■ **WORK ORDER**
With the line containing "R53L/A57V with target" as the first and the final line of the entries as the last, repeat exactly the lines in that span, including both.

■ **EXERCISE DATA**
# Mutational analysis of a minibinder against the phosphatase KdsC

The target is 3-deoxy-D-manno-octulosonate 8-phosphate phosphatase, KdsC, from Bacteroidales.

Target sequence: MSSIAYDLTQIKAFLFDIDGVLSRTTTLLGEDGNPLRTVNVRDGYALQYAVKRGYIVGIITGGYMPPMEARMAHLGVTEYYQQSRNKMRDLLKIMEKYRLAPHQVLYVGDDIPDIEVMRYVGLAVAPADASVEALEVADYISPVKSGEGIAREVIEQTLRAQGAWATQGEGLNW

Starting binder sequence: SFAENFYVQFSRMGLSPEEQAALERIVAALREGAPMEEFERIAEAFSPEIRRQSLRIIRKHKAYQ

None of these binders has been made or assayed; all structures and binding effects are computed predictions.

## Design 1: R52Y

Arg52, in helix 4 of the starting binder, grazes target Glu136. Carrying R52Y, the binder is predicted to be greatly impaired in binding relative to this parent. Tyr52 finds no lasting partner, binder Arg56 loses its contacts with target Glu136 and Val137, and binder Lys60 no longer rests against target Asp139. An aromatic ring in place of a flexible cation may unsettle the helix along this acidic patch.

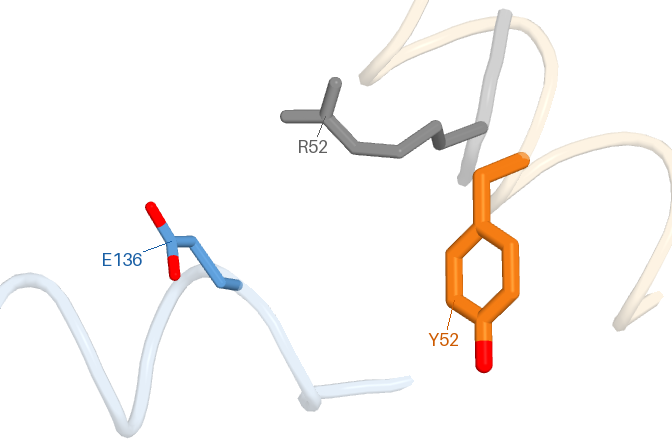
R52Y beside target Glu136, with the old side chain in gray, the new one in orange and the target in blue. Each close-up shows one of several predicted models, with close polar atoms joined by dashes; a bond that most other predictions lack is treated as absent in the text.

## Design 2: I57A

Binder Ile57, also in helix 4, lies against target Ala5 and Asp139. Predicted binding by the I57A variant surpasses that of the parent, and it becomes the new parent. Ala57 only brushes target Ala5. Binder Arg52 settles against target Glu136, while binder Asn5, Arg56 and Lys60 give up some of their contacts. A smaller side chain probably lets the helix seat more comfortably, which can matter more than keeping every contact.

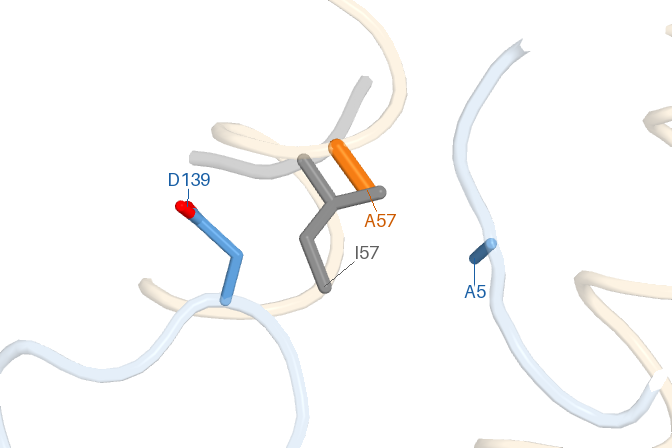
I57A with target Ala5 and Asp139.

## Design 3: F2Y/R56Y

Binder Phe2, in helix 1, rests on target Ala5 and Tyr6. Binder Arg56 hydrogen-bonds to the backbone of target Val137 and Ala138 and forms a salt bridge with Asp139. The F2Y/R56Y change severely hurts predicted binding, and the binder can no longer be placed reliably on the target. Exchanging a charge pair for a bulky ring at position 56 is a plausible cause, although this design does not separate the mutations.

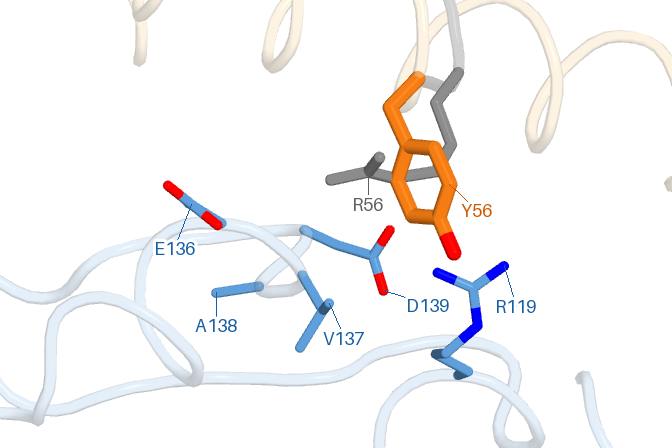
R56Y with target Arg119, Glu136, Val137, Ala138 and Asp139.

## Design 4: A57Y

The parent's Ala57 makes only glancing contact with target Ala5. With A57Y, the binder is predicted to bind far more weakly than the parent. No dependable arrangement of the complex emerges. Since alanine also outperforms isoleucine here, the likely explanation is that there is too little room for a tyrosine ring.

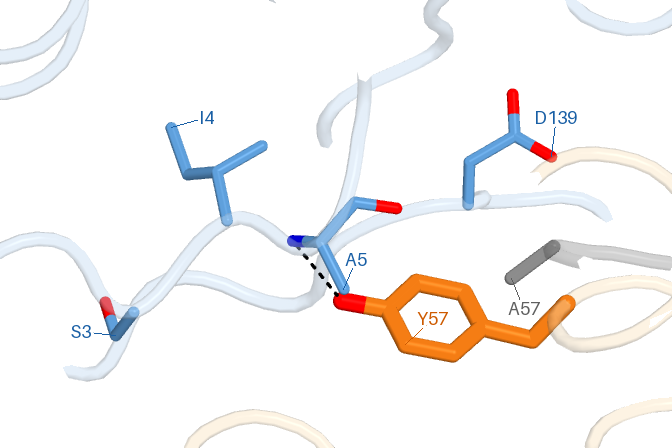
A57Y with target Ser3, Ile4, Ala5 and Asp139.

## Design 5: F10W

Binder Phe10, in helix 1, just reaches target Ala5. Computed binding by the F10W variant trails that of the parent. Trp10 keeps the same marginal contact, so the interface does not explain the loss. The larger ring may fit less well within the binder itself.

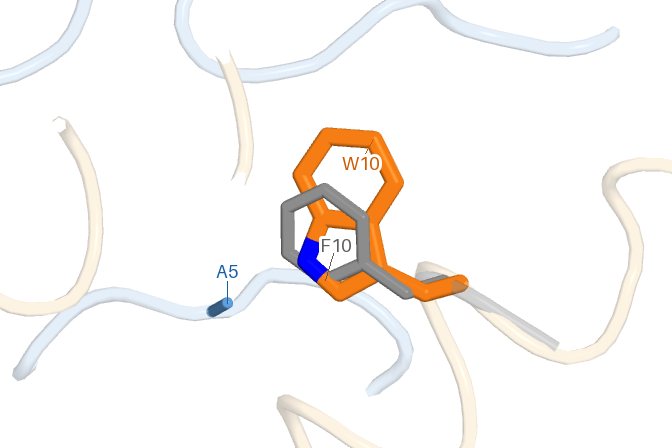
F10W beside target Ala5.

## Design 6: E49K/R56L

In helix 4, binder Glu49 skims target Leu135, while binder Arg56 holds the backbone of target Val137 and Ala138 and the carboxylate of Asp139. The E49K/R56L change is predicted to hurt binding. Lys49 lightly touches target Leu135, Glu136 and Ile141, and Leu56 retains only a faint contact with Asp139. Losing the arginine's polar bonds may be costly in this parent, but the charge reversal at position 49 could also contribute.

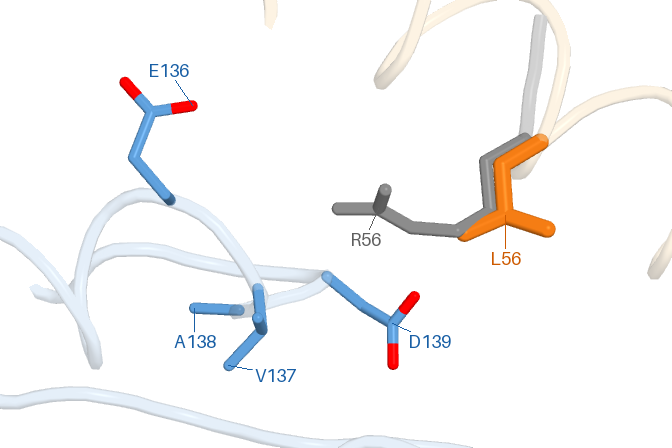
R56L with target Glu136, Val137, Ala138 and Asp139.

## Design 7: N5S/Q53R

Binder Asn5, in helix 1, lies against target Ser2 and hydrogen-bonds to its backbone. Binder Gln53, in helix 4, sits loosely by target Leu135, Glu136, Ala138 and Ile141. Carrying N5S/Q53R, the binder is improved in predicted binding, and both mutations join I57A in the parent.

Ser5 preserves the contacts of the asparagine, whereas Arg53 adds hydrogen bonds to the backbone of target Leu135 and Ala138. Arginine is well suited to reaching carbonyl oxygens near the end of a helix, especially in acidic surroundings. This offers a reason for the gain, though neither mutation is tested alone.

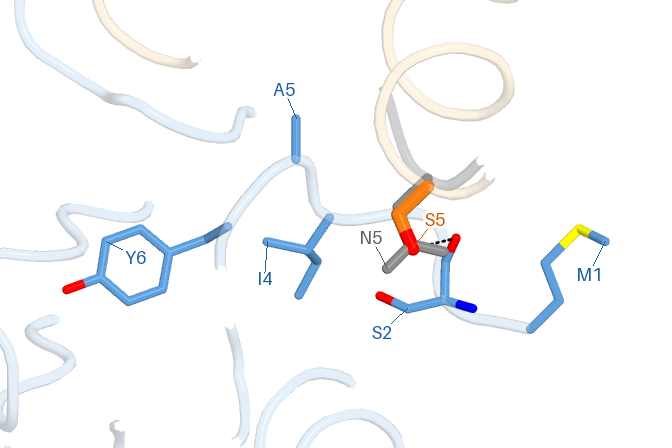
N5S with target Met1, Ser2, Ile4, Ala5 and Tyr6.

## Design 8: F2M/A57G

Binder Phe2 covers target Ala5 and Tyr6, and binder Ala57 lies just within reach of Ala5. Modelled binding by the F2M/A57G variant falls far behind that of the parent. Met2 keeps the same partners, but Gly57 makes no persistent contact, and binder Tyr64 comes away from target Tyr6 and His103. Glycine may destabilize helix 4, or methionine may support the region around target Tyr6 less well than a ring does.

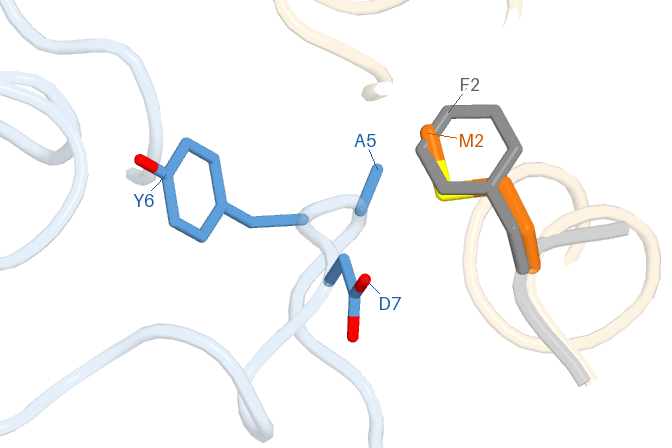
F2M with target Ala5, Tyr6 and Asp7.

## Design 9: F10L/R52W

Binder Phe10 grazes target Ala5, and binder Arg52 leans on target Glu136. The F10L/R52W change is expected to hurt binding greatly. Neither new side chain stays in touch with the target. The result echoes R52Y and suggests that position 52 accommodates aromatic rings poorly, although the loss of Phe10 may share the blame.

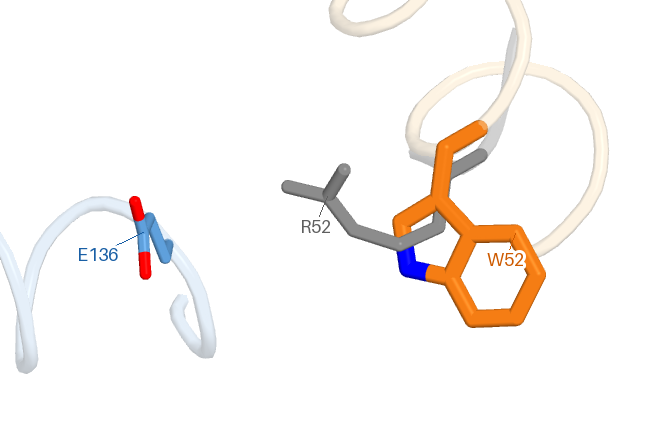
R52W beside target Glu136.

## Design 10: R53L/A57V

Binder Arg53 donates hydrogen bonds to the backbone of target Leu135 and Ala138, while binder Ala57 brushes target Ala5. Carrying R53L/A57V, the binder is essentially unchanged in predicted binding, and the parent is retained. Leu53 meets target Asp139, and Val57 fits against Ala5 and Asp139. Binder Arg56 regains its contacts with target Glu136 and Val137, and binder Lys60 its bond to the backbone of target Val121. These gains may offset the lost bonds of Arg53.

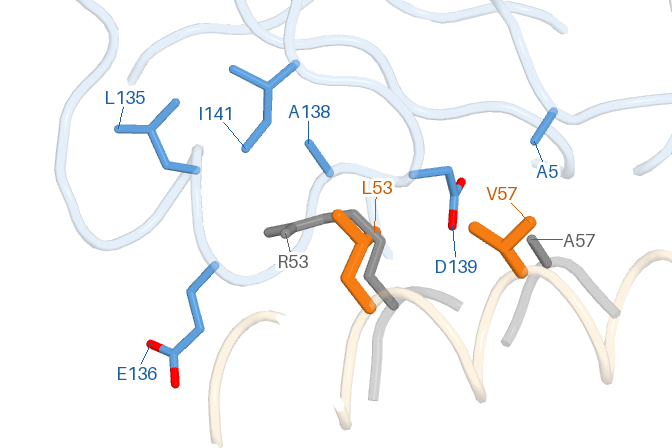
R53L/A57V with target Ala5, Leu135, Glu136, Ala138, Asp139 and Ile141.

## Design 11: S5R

■ **SOLUTION**
R53L/A57V with target Ala5, Leu135, Glu136, Ala138, Asp139 and Ile141.

## Design 11: S5R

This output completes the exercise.